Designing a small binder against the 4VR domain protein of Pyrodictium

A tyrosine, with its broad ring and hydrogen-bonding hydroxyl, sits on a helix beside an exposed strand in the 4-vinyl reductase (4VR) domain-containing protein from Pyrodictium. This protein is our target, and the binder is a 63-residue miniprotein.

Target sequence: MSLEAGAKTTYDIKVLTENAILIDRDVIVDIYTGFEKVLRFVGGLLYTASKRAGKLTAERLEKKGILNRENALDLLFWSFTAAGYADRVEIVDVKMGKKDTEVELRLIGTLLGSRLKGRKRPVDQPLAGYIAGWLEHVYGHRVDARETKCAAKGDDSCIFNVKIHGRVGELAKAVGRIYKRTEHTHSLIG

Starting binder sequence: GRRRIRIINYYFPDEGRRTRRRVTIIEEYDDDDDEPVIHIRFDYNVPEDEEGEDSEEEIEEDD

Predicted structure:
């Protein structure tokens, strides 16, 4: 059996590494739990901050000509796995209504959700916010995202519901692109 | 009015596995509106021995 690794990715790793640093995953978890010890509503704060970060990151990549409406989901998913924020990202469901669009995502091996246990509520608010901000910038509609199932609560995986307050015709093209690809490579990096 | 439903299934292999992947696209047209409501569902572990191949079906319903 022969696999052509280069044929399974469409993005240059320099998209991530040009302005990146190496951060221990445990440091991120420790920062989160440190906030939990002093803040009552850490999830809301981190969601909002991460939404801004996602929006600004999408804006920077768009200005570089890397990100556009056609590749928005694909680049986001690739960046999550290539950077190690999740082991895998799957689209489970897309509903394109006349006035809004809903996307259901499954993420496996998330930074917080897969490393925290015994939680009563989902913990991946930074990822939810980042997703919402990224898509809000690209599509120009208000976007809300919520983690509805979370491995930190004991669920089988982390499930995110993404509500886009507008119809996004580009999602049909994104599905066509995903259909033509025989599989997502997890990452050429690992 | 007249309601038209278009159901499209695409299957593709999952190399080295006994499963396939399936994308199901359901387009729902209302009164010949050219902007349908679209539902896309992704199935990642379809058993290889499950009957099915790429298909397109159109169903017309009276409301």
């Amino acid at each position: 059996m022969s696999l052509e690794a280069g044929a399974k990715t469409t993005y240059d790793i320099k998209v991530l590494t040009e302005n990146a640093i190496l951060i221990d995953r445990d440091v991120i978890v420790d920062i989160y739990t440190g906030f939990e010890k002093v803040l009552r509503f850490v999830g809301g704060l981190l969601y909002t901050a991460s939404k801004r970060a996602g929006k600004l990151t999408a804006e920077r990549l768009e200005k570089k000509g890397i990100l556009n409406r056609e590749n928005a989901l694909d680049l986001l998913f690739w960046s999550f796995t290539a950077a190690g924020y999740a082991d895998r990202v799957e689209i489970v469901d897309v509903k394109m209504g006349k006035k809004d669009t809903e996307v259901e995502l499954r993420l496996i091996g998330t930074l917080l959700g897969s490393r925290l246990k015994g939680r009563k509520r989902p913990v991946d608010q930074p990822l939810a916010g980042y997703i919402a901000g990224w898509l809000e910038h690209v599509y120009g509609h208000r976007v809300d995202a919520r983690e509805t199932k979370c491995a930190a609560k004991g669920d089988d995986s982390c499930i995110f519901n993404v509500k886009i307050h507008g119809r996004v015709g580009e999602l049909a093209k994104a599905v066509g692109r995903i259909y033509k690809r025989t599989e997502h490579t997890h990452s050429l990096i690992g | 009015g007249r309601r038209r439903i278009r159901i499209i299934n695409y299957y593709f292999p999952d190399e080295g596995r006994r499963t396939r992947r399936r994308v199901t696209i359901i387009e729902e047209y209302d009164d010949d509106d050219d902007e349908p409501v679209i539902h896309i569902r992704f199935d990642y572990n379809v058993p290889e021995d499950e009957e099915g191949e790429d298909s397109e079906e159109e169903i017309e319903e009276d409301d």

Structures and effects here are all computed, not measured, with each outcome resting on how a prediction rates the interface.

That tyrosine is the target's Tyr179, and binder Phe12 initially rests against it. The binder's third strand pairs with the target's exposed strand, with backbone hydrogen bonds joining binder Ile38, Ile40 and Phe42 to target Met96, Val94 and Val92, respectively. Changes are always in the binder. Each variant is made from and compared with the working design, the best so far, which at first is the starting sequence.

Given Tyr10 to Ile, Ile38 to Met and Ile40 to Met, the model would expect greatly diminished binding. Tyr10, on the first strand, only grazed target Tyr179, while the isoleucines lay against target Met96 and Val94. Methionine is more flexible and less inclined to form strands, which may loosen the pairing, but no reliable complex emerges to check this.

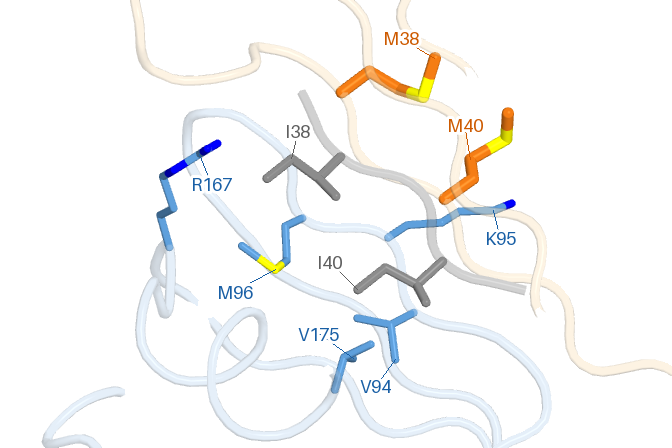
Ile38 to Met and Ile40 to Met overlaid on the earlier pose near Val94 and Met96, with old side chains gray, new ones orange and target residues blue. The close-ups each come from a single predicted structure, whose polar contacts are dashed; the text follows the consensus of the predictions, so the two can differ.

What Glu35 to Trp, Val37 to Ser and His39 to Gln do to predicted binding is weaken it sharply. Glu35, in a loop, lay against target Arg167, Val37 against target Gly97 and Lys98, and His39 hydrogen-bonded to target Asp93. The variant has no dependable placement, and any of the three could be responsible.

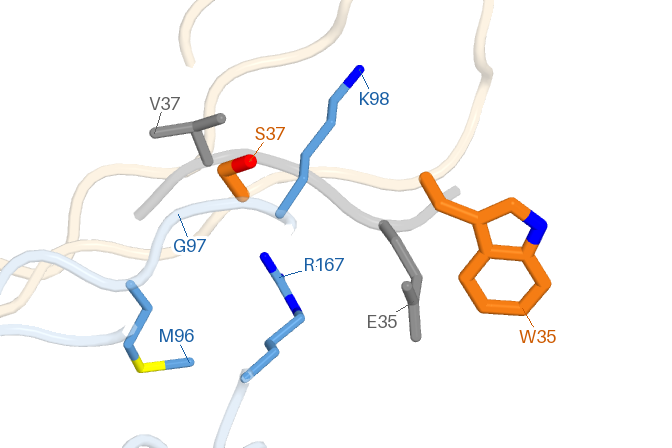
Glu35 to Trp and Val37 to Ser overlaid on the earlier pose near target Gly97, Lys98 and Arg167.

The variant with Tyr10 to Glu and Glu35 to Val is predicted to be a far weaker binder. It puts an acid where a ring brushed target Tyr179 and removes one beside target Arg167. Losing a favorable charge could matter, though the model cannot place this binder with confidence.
================================
→ What is required: Out of the material above, gather each line where "Pyrodictium" appears.

→ Task response:
Designing a small binder against the 4VR domain protein of Pyrodictium
A tyrosine, with its broad ring and hydrogen-bonding hydroxyl, sits on a helix beside an exposed strand in the 4-vinyl reductase (4VR) domain-containing protein from Pyrodictium. This protein is our target, and the binder is a 63-residue miniprotein.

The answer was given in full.